Rima pensaba que era un trabajo sucio y fraudulento, pero había que hacerlo. La biblioteca era un pequeño archivo especializado con escasos recursos. El meollo de las colecciones provenía de una importante familia andaluza cuyos miembros podían rastrear sus orígenes hasta la Reconquista, cuando los cristianos les habían arrebatado la Península a los guerreros musulmanes que la habían reclamado en el siglo VIII. Pocos eruditos tenían motivos para asomarse a la extraña colección de libros y objetos que los Gonçalve habían recopilado a lo largo de los años. La mayoría de los investigadores estaban calle abajo, en el Archivo General de Indias, discutiendo sobre Colón. Sus compañeros sevillanos querían que en sus bibliotecas estuvieran las últimas novelas de misterio, no los manuales de instrucciones hechos trizas del siglo XVIII y las revistas de moda femenina del XIX.

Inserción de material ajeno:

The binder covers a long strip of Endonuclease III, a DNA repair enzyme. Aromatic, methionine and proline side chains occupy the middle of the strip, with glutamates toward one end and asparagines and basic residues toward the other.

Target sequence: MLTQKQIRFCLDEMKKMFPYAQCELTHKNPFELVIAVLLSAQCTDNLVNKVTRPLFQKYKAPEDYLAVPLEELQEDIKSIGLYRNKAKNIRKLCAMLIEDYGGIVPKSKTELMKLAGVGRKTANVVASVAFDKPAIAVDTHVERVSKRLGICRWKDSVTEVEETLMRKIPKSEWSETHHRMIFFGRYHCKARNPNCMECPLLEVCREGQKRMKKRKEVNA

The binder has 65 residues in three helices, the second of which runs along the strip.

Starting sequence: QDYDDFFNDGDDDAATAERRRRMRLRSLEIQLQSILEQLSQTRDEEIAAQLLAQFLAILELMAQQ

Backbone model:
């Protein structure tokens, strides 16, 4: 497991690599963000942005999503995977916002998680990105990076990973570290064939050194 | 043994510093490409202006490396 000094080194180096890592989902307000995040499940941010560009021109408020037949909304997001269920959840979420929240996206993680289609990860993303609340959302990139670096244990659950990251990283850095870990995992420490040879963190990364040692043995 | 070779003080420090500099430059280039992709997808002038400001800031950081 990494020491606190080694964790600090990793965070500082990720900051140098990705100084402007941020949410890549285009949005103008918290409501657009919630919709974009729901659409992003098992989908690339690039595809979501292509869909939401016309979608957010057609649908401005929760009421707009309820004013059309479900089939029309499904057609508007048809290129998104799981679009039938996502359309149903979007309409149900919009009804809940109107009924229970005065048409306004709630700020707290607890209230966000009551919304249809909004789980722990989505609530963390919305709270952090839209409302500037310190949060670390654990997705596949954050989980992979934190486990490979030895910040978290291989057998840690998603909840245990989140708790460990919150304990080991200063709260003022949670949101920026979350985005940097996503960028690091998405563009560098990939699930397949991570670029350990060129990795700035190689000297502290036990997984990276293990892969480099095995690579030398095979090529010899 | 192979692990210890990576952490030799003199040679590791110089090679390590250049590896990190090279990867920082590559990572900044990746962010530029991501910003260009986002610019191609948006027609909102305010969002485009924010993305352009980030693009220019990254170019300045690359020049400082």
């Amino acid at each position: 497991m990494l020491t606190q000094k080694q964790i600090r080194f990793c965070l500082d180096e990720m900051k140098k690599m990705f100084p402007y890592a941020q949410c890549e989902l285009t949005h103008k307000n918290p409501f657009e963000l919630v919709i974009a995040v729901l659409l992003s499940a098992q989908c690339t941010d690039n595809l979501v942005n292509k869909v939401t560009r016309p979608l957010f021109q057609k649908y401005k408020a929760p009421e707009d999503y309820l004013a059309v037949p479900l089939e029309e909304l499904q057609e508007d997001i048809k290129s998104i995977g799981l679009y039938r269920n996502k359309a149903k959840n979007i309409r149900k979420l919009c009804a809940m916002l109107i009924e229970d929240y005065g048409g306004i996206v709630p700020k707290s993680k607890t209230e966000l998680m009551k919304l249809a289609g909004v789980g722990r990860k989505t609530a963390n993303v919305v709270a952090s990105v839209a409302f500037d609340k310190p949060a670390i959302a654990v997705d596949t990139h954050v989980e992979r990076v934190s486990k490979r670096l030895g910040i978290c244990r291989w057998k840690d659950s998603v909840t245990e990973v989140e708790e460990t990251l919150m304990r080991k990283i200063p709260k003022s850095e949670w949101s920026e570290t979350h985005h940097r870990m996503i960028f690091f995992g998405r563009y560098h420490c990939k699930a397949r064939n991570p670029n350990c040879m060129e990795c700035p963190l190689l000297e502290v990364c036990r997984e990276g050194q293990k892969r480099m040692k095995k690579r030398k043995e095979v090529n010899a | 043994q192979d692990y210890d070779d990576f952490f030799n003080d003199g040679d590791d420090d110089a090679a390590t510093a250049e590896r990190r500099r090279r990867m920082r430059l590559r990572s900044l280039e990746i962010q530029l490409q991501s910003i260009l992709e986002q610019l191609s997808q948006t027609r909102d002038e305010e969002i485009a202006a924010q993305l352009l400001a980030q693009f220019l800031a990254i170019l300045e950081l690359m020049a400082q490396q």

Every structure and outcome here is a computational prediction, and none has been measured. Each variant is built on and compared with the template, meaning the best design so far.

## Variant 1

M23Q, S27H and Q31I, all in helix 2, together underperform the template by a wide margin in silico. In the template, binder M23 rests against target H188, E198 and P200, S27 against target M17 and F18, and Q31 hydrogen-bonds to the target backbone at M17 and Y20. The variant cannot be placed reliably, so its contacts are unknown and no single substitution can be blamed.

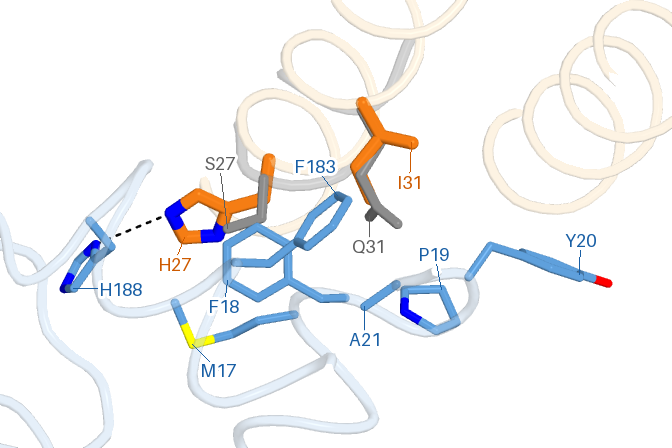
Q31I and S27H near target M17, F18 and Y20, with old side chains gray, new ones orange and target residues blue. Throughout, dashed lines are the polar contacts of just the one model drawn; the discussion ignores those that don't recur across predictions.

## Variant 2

Rima cogió el pequeño tomo que yacía en la esquina de la mesa e hizo oscilar un par de gafas de vivos colores para bajarlas de lo alto de la cabeza, donde estaban sujetando su pelo negro. Había encontrado el libro hacía una semana, cuando uno de los empleados de mantenimiento había dejado caer una caja de madera delante de ella con un gruñido de desagrado. Lo había añadido a la colección como Manuscrito Gonçalve 4890, junto con la descripción: «Libro inglés común, anónimo, finales del siglo XVI». Como la mayoría de los breviarios, estaba casi todo en blanco. Rima había visto un ejemplar español propiedad de un heredero de los Gonçalve, al que habían enviado a la Universidad de Sevilla en 1628. Este había sido cosido con delicadeza, rayado y paginado con ornamentados números enredados en espirales de tinta multicolor. No había ni una sola palabra escrita en él. Incluso en el pasado, la gente no siempre cumplía con sus propósitos.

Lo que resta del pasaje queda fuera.